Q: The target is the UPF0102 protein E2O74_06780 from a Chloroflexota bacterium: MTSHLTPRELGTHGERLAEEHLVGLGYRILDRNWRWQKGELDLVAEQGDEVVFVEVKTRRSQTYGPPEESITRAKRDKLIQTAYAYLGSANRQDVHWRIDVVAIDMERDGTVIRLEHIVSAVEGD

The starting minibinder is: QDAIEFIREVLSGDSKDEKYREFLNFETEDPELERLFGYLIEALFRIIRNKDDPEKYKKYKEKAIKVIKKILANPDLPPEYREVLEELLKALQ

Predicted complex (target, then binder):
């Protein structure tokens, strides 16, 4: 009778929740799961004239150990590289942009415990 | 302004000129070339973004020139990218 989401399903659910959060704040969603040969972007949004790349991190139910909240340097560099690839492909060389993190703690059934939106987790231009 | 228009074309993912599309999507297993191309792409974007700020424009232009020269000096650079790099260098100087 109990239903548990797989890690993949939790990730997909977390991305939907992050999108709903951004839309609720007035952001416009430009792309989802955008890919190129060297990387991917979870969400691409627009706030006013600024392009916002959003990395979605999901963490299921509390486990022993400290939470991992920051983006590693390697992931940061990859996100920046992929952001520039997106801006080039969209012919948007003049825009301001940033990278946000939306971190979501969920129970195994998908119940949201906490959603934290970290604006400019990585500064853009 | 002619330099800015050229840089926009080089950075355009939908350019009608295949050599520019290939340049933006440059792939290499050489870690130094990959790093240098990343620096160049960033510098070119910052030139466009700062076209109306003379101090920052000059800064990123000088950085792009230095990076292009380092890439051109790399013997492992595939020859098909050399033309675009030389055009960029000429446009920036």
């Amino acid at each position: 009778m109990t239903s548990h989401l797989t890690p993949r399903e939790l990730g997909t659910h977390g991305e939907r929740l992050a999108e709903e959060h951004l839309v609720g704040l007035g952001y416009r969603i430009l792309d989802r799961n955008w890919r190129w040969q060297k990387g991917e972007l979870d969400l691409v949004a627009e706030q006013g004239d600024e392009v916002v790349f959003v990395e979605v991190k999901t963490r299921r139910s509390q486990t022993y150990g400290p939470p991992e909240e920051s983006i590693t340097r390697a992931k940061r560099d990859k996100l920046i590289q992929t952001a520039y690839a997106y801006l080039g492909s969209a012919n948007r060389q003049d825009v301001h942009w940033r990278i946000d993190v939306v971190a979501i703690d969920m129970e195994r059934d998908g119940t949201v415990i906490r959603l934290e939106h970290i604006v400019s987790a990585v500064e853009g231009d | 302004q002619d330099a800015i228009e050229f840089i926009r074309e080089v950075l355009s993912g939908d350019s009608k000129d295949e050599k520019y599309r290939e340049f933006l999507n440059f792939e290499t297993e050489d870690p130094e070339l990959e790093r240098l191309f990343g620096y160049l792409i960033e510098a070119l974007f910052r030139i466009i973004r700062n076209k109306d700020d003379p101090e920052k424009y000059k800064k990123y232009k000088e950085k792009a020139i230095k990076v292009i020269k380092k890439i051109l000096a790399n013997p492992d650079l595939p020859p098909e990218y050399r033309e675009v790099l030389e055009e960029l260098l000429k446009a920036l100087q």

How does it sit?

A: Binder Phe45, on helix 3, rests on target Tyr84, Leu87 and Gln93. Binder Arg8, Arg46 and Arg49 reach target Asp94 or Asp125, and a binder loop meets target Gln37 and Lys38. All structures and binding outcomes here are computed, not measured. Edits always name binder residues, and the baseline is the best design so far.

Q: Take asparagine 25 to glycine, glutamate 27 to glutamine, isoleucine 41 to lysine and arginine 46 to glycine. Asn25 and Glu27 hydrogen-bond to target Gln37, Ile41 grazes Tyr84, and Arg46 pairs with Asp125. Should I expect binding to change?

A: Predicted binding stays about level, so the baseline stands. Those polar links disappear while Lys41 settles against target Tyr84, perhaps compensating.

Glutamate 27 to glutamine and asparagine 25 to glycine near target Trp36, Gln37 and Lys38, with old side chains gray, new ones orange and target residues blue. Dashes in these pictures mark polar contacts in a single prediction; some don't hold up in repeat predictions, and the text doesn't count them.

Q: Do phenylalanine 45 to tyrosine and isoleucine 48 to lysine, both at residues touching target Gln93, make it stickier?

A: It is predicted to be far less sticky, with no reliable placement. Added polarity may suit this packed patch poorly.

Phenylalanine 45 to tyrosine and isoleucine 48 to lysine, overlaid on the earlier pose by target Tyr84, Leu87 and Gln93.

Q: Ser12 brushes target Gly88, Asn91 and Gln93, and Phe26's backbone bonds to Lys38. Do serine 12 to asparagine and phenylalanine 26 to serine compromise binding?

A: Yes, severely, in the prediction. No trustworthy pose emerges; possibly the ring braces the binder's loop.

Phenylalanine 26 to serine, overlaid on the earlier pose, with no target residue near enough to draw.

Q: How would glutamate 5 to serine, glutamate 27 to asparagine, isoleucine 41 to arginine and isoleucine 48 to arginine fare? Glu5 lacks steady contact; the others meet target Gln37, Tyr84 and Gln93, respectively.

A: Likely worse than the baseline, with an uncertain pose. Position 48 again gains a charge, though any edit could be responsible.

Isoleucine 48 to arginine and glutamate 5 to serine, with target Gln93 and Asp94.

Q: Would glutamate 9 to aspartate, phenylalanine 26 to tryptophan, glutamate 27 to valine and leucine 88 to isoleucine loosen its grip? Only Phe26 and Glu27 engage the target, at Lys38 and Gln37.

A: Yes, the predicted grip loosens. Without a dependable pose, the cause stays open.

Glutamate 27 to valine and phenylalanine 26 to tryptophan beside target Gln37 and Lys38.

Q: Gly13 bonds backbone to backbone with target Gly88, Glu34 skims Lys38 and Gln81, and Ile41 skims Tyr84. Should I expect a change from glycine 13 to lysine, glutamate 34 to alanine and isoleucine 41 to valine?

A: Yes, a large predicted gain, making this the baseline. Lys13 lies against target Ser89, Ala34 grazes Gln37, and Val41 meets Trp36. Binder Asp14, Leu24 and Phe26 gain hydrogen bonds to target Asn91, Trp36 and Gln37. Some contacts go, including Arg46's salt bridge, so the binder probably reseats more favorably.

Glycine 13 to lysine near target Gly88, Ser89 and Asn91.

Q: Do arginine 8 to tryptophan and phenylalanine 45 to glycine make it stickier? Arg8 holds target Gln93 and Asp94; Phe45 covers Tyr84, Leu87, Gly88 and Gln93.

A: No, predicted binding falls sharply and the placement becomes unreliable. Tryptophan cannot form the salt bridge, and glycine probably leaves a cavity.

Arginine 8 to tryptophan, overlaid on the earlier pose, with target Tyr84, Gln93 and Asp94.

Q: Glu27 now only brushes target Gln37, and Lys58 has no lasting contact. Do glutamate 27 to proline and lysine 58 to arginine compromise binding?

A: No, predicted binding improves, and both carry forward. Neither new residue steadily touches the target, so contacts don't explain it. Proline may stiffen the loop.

Problem description | From the data above, output only the lines between the line containing "Q: Do phenylalanine" and the line containing "A: It is predicted", inclusive, exactly as written.

Result of this task |
Q: Do phenylalanine 45 to tyrosine and isoleucine 48 to lysine, both at residues touching target Gln93, make it stickier?

A: It is predicted to be far less sticky, with no reliable placement. Added polarity may suit this packed patch poorly.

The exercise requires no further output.